The authors report three kinds of formulations (spray forms, gel forms, and powder forms) observing a different behavior using the two analytic methods to evaluate the permeability. The authors also explained the reason of their results. However, the author use only one API (meloxicam, a poor water soluble FANS) and they conclude that the results depend only by the kind of formulation. Could  the nature of API affect the permeability measurements of nasal forms? On the contrary, do the author think that, independently of the API, they could obtain the same results changing the API in the formulations? A comparison with other drugs could improve the quality of the paper. 

The author should address this point. 

Author Response

Reply to Referee comments

For Reviewer 2

Thank you very much for the valuable remarks. We greatly appreciate your advices. Here you can see the modification made in the paper according to your suggestion (shown in blue colour in the text).

 

1. The authors report three kinds of formulations (spray forms, gel forms, and powder forms) observing a different behavior using the two analytic methods to evaluate the permeability. The authors also explained the reason of their results. However, the author use only one API (meloxicam, a poor water soluble FANS) and they conclude that the results depend only by the kind of formulation. Could the nature of API affect the permeability measurements of nasal forms? On the contrary, do the author think that, independently of the API, they could obtain the same results changing the API in the formulations? A comparison with other drugs could improve the quality of the paper.

The author should address this point.

Thank you for your suggestion. The text was modified.

In view of the properties of nanonized meloxicam compared to the raw material (Kürti et al., 2013; Bartos et al., 2015; Horváth et al., 2016; Bartos et al., 2018), in this study the aim was to investigate and compare the permeability behavior of different dosage forms using two in vitro diffusion methods independently of the quality of drug.

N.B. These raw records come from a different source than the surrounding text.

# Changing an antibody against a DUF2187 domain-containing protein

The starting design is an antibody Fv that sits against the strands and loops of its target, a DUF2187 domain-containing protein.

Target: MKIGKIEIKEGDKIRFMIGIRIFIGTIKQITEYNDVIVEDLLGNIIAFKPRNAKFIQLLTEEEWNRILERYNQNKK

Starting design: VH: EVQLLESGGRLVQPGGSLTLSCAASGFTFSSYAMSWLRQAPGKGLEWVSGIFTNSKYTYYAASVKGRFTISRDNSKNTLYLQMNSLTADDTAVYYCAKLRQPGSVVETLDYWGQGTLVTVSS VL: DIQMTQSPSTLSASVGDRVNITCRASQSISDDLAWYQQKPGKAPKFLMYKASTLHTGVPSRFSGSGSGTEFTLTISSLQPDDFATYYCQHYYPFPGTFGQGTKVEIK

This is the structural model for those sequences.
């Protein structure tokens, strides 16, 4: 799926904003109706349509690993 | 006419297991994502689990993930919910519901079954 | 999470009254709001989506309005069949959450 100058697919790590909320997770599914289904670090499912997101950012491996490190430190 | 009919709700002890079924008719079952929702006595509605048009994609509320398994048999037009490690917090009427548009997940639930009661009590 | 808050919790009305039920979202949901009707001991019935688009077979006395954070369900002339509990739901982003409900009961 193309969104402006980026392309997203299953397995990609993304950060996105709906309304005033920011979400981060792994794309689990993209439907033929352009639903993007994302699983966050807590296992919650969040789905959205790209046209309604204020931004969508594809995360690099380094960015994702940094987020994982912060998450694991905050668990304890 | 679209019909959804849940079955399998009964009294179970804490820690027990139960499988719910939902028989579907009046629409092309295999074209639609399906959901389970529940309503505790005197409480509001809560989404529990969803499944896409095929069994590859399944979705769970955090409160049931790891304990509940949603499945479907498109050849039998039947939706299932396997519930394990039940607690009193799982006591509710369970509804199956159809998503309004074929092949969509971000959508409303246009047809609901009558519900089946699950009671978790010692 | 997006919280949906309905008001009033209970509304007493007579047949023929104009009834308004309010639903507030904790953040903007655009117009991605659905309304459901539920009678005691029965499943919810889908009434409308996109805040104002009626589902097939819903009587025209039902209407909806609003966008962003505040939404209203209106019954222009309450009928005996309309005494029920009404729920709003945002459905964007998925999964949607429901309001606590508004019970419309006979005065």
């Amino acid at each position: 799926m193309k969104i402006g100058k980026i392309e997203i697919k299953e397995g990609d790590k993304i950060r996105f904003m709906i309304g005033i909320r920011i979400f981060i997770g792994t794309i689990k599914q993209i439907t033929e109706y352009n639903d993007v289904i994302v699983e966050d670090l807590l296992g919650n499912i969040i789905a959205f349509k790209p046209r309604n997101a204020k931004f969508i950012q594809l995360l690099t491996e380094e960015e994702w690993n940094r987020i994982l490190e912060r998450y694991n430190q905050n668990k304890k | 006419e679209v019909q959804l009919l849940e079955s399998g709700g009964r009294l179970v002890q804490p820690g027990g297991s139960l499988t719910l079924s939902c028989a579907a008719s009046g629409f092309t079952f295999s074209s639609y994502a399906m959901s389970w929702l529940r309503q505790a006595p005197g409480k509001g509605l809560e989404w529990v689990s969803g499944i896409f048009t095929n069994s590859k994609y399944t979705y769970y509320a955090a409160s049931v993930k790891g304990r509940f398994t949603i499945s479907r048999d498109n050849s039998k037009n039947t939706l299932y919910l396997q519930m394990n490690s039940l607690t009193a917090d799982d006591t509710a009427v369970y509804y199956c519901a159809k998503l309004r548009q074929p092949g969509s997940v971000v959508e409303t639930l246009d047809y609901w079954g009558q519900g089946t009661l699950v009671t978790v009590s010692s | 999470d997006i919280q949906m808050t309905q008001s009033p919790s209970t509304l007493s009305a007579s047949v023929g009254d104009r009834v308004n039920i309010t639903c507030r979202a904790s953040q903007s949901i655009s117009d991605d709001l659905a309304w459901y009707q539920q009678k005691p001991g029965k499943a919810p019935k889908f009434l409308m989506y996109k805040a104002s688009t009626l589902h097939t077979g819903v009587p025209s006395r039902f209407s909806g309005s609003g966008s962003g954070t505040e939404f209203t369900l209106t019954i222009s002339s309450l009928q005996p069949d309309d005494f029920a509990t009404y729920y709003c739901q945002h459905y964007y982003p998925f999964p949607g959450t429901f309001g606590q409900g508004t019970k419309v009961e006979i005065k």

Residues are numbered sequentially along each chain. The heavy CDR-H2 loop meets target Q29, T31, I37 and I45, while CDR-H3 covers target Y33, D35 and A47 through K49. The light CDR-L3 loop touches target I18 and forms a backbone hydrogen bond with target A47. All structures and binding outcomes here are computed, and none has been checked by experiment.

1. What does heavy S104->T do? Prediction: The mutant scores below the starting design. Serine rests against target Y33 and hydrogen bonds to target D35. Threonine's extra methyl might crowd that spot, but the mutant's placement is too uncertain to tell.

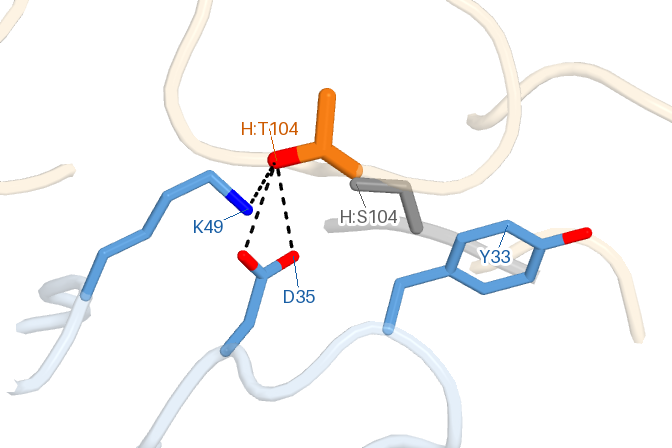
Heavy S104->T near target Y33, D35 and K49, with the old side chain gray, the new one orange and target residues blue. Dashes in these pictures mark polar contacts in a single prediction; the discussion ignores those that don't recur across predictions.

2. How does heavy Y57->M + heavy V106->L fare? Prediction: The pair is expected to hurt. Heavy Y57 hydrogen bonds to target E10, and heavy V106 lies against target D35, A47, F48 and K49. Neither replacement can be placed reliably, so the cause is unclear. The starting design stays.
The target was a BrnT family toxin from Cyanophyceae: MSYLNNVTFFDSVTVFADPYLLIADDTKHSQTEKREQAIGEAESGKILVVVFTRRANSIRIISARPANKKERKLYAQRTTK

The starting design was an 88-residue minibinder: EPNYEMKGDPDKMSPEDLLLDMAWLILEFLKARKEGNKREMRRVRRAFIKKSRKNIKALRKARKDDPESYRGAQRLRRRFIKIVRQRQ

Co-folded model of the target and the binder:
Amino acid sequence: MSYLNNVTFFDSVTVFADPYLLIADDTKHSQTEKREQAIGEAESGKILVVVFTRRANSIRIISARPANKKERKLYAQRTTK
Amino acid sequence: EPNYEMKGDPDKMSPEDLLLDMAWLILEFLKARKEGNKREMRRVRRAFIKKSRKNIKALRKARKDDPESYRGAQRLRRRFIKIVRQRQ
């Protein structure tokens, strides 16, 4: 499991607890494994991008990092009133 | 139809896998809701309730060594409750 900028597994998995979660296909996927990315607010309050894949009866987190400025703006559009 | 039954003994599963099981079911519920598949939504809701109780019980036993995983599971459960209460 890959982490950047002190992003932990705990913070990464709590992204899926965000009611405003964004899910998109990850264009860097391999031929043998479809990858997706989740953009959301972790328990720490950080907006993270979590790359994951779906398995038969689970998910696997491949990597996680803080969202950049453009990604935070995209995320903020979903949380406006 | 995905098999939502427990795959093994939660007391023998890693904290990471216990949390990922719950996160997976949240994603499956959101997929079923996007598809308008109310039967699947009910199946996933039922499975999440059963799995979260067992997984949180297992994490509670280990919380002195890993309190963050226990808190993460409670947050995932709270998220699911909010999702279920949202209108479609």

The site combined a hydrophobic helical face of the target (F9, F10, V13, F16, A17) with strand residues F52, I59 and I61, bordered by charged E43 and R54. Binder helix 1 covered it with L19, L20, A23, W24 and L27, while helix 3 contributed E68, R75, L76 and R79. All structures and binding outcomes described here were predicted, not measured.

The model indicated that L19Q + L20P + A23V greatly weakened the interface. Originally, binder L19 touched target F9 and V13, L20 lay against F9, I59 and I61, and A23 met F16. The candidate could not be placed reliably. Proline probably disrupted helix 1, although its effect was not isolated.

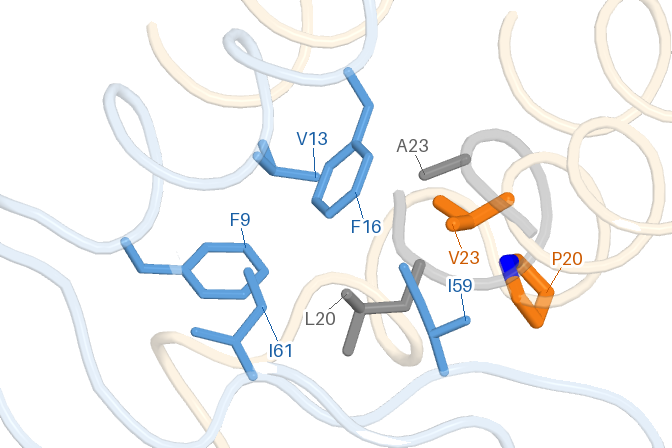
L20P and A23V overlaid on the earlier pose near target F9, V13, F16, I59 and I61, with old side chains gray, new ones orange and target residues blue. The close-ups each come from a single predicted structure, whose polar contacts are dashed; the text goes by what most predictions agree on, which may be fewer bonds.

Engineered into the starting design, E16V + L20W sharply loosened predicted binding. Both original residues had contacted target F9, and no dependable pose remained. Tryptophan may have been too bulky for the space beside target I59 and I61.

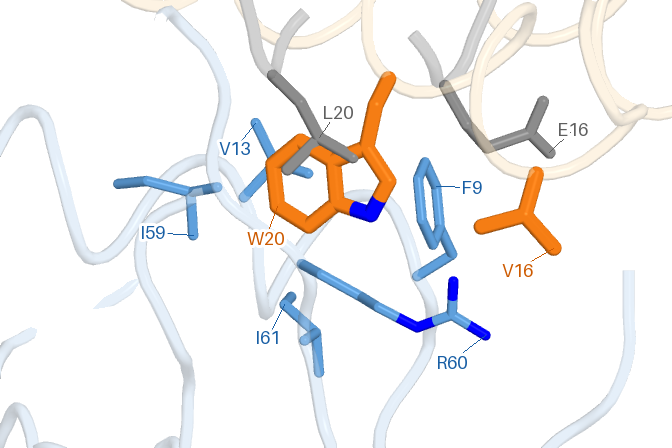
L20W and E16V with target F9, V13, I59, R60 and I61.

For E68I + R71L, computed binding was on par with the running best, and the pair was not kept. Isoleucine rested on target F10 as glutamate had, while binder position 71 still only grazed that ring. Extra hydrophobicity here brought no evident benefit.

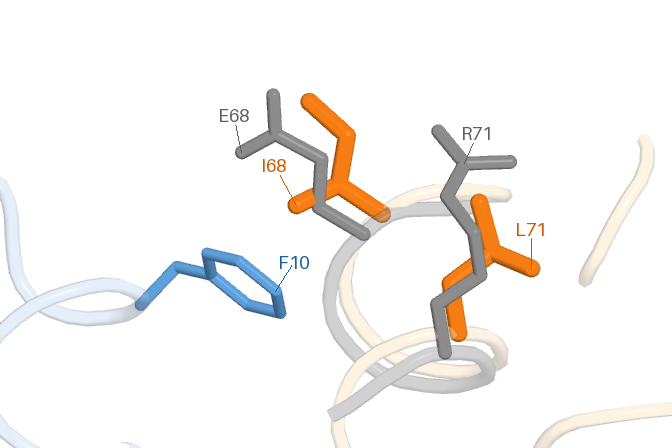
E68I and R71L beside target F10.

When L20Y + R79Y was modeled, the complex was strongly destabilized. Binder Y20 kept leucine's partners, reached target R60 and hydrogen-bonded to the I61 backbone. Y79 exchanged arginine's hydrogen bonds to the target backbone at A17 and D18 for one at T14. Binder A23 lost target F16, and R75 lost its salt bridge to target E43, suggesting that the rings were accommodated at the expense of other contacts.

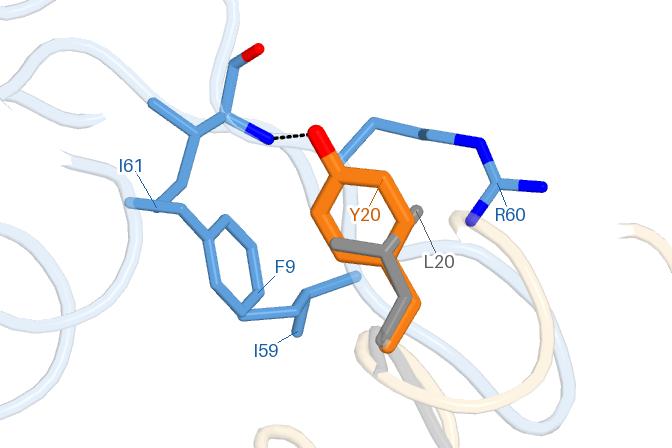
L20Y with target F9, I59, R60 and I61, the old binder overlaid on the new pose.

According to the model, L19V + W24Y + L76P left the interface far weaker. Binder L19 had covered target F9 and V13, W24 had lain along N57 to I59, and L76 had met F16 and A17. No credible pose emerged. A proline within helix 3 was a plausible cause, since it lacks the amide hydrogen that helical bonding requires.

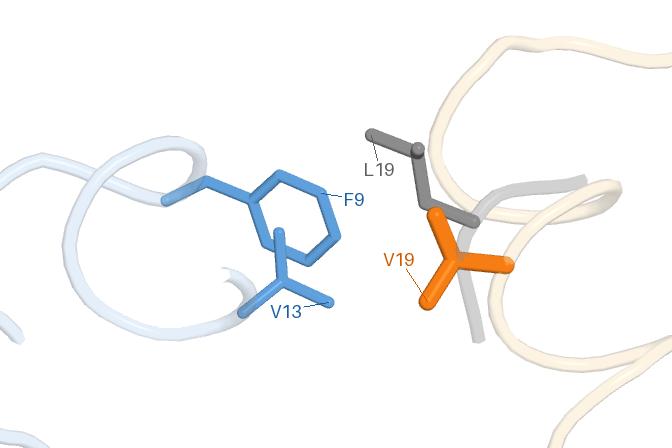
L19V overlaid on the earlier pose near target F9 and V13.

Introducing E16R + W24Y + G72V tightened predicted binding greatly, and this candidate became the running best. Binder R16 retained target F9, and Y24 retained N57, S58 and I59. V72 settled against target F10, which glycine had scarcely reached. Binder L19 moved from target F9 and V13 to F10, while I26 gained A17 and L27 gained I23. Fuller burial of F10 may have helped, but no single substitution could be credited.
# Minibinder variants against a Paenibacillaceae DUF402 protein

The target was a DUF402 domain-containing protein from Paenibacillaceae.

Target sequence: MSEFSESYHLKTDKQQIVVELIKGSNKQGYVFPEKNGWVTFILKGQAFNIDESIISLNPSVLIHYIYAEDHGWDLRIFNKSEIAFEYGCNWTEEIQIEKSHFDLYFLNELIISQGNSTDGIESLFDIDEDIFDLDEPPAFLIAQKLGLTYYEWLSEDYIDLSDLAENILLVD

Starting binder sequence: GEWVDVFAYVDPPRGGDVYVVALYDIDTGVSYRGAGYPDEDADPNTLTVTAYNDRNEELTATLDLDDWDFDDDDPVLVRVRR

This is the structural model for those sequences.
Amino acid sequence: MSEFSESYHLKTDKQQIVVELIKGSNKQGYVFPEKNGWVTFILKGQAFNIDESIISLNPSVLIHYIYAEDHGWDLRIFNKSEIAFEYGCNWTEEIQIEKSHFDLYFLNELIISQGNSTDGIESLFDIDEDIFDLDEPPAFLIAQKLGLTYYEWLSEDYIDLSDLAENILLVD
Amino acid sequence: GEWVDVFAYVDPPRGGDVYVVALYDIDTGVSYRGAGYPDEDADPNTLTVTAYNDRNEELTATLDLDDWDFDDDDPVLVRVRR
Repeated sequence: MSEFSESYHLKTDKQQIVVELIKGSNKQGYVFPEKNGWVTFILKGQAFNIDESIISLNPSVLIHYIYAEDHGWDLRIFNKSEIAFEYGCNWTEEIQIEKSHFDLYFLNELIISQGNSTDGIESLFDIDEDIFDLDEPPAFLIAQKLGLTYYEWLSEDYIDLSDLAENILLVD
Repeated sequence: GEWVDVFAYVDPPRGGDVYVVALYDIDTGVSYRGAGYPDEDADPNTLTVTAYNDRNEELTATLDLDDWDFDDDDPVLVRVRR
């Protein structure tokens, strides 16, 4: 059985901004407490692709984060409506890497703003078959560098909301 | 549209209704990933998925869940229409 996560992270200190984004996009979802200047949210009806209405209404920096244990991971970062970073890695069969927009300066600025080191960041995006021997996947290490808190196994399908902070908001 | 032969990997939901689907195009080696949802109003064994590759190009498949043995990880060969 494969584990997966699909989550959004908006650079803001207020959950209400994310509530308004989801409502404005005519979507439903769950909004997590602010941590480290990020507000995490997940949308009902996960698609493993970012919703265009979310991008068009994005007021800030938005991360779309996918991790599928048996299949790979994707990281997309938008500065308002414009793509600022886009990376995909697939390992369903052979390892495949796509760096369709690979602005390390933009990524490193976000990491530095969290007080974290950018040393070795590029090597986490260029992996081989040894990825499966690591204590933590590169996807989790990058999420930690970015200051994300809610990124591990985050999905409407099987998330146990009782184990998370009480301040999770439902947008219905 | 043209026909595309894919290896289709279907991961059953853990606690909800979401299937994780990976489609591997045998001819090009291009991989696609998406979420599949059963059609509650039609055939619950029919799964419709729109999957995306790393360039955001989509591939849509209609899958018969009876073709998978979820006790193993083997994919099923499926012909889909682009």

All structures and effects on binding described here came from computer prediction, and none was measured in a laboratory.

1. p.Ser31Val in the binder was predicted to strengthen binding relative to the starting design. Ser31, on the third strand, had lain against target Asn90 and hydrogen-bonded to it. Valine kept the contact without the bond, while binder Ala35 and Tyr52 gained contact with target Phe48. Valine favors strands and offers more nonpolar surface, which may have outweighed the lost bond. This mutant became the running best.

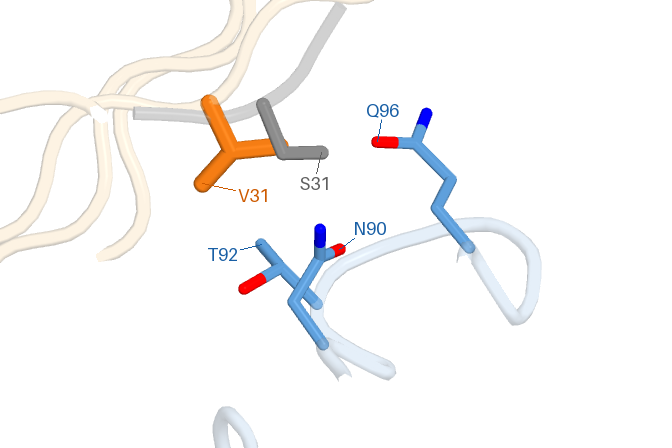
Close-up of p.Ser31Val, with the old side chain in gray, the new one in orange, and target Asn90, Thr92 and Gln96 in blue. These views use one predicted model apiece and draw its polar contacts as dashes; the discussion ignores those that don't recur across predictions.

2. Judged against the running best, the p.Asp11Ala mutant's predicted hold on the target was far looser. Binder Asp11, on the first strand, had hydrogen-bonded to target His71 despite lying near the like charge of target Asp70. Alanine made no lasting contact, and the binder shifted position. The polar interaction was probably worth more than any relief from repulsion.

The molecular weight, size, solubility, partition coefficient and pKa value affect the permeability measurements of nasal formulations. However, based on our other previous experiences, it can be noted that other active substances that are poorly (lamotrigine) or highly soluble (levodopa) in water showed a similar trend in diffusion studies comparing the drug with reduced particle size to the raw form (Ambrus et al., 2020; Bartos et al., 2018).

 

„Formulation factors like dosage form, pH, viscosity, mucoadhesivity also influence [12–14] the drug diffusion through the nasal mucosa. To overcome the short residence time of drugs in the nasal cavity resulted by mucociliary clearance, different mucoadhesive excipients (e.g. chitosans, lectins, thiomers, poloxamer or sodium hyaluronate) may be used during formulation, in order to prolong the contact time with the nasal mucosa, thereby enhancing the delivery of drugs [15–17]. Furthermore the usage of mucoadhesive additives allows the delivery of nanosized drugs intranasally overcoming the limitations of the particle size requirements for nasal formulations. Based on our previous experience it can be concluded that the bioavailability of an active pharmaceutical ingredient increased by decreasing its particle size [18,19].”

 

Kürti, L., Gáspár, R., Márki, Á., Kápolna, E., Bocsik, A., Veszelka, Sz., Bartos, Cs., Ambrus, R., Vastag, M., Deli, A. M., Szabó-Révész, P. In vitro and in vivo characterization of meloxicam nanoparticles designed for nasal administration. Eur. J. Pharm. Sci. 50 (2013) 86-92.

 

Bartos, C., Ambrus, R., Sipos, P., Budai-Szűcs, M., Csányi, E., Gáspár, R., Márki, Á., Seres, A. B., Sztojkov-Ivanov, A., Horváth, T., Szabó-Révész, P. Study of sodium hyaluronate-based intranasal formulations containing micro- or nanosized meloxicam particles. Int. J. Pharm. 491 (2015) 198-207.

 

Horváth, T., Ambrus, R., Völgyi, G., Budai-Szűcs, M., Márki, Á., Sipos, P., Bartos, C., Seres, A.B., Sztojkov-Ivanov, A., Takács-Novák, K., Csányi, E., Gáspár, R., Szabó-Révész, P. Effect of Solubility Enhancement on Nasal Absorption of Meloxicam. Eur. J. Pharm. Sci. 95 (2016) 96-102.

 

Bartos, C., Ambrus, R., Kovács, A., Gáspár, R., Sztojkov-Ivanov, A., Márki, Á., Janáky, T., Tömösi, F., Kecskeméti, G., Szabó-Révész, P. Investigation of Absorption Routes of Meloxicam and Its Salt Form from Intranasal Delivery Systems. Molecules 23 (2018) 784.

 

[18] „Ambrus, R., Gieszinger, P., Gáspár, R., Sztojkov-Ivanov, A., Ducza, E., Márki, Á., Janáky, T., Tömösi, F., Kecskeméti, G., Szabó-Révész, P., Bartos, Cs. Investigation of the Absorbtion of Nanosized Lamotrigine Containing Nasal Powder via the Nasal Cavity. 25 (2020) 1065.

 

[19] Bartos, Cs., Pallagi, E., Szabó-Révész, P., Ambrus, R., Katona, G., Kiss, T., Rahimi, M., Csóka, I. Formulation of levodopa containing dry powder for nasal delivery applying the quality-by-design approach. Eur. J. Pharm. Sci. 123 (2018) 475-483.”

 

 

 

 

26. 05. 2021. Szeged, Hungary Csilla Balla-Bartos PhD

                                                                                                   Assistant Professor

Author Response File: Author Response.docx

Reviewer 3 Report

The authors compared the suitability for determination of drug permeability across the nasal mucosa between the vertical diffusion cell (Franz-cell) and the horizontal diffusion model (Side-Bi-Side™). I agree with the authors that it is essential to establish an in vitro diffusion and dissolution tests especially for investigation nasal of formulations. However, I don’t find the significance of the study. The conclusions are apparent. Besides, the study didn’t facilitate the establishment of the in vitro dissolution test for nasal preparations.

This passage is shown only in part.